#### [Exercise objective]
Stopping right after the line with "The two are", please reproduce the material below exactly from its first line.

#### [Exercise input]
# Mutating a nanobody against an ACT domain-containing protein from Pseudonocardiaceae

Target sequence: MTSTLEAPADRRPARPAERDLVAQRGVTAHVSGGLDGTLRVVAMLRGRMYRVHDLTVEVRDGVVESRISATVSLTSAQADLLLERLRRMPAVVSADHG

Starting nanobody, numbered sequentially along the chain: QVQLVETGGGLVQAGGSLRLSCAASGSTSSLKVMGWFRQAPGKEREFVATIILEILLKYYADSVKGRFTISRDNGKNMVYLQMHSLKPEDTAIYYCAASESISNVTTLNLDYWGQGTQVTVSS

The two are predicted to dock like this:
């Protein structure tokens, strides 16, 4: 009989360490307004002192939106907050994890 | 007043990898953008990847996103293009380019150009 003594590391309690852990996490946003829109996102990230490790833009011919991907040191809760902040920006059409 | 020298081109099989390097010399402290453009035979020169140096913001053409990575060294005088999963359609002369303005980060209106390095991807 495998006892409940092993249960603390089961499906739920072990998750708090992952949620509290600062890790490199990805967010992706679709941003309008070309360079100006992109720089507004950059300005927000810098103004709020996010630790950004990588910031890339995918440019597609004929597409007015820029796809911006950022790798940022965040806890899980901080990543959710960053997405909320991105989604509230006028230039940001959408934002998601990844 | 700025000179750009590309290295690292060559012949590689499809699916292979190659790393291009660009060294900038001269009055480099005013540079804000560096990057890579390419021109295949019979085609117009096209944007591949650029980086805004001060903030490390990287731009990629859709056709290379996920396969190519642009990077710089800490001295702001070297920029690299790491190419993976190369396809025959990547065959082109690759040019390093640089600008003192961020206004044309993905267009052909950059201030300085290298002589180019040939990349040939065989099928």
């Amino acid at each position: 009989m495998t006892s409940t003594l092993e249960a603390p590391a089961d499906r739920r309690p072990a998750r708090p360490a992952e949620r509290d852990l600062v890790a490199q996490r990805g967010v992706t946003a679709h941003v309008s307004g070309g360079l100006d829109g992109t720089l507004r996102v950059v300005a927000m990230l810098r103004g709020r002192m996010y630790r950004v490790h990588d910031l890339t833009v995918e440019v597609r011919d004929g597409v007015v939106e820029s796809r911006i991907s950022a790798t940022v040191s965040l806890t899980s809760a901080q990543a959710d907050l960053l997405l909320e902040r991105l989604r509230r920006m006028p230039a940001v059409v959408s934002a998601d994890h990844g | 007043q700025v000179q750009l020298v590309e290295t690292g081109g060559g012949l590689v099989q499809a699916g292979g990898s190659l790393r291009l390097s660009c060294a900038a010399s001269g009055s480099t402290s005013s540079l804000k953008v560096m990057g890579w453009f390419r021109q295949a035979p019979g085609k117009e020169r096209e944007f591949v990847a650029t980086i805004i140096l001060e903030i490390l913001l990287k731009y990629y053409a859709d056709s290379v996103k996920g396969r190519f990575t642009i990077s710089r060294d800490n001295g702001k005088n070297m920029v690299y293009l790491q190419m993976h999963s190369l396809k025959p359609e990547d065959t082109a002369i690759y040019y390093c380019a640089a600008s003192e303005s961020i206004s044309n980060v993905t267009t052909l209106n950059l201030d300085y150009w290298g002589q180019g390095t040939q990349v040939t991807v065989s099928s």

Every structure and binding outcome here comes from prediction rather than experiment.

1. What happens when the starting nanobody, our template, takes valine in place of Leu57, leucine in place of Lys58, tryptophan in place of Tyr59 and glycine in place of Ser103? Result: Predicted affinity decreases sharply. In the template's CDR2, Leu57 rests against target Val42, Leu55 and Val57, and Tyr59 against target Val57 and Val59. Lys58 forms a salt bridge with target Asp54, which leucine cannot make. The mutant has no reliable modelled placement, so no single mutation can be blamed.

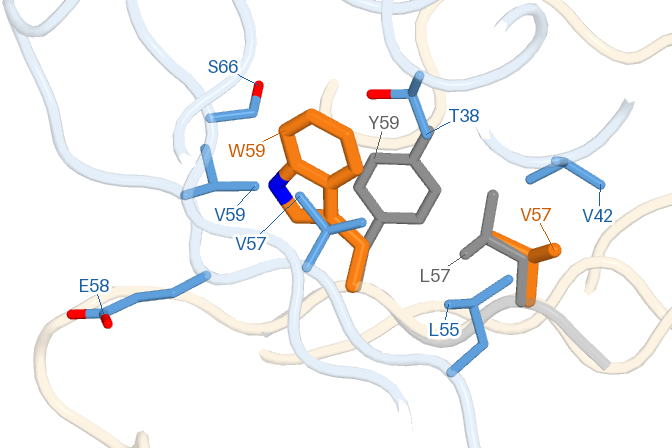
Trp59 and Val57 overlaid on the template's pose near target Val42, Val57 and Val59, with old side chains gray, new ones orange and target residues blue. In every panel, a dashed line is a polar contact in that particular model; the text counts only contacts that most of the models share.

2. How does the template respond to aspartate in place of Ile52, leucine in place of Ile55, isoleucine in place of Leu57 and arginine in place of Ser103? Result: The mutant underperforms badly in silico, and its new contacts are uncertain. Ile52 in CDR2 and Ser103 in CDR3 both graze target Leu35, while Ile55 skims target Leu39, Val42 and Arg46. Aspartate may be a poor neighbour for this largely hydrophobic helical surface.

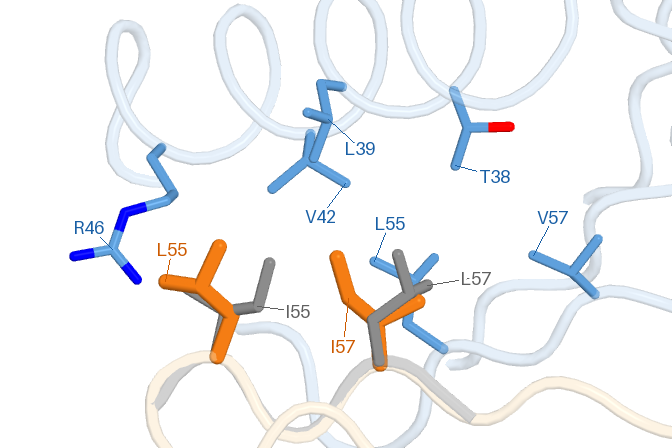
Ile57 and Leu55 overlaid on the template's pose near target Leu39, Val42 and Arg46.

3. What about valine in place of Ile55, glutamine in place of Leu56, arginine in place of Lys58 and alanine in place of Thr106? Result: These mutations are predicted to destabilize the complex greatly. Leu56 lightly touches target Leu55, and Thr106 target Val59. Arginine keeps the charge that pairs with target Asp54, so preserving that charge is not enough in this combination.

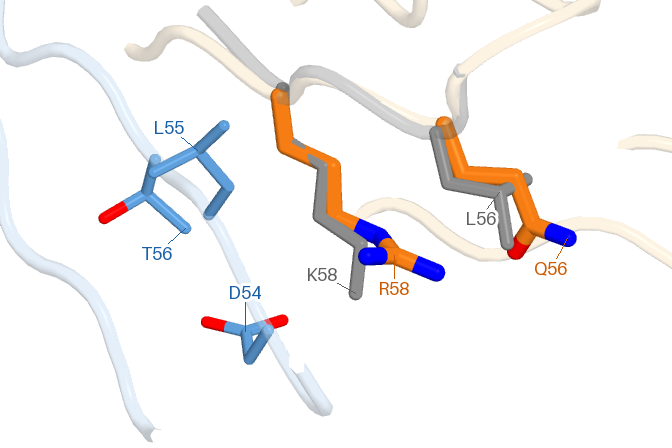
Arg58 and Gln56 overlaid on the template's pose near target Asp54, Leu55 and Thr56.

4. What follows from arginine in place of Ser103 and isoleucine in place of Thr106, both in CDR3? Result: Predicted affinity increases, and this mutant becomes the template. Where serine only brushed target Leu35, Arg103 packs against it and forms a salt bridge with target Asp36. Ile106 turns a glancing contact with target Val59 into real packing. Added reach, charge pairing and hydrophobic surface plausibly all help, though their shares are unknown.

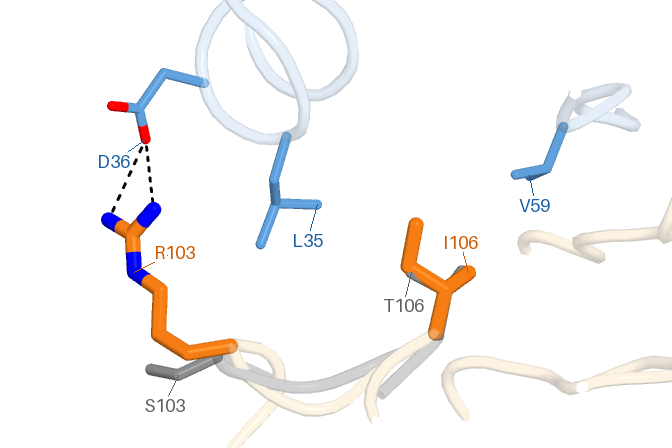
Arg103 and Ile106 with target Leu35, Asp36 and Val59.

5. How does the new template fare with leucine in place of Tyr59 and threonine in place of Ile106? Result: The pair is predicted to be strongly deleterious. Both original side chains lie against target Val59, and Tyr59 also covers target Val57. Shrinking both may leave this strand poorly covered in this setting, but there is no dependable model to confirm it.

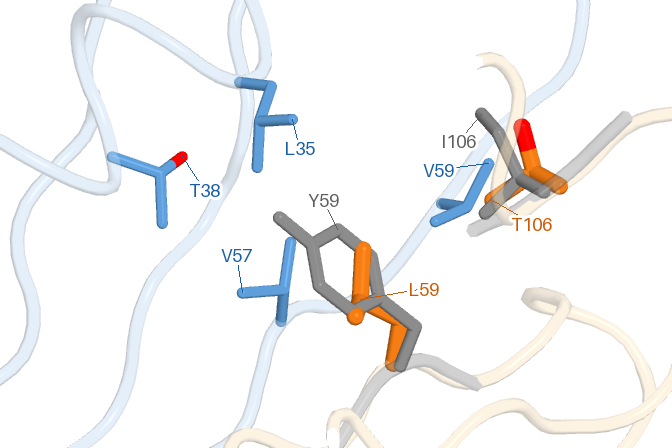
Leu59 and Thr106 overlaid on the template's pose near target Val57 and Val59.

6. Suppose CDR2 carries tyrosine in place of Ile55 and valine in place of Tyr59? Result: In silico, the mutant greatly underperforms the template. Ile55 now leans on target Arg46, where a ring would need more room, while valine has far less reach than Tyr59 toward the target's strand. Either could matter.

#### [Task result]
# Mutating a nanobody against an ACT domain-containing protein from Pseudonocardiaceae

Target sequence: MTSTLEAPADRRPARPAERDLVAQRGVTAHVSGGLDGTLRVVAMLRGRMYRVHDLTVEVRDGVVESRISATVSLTSAQADLLLERLRRMPAVVSADHG

Starting nanobody, numbered sequentially along the chain: QVQLVETGGGLVQAGGSLRLSCAASGSTSSLKVMGWFRQAPGKEREFVATIILEILLKYYADSVKGRFTISRDNGKNMVYLQMHSLKPEDTAIYYCAASESISNVTTLNLDYWGQGTQVTVSS

The two are predicted to dock like this:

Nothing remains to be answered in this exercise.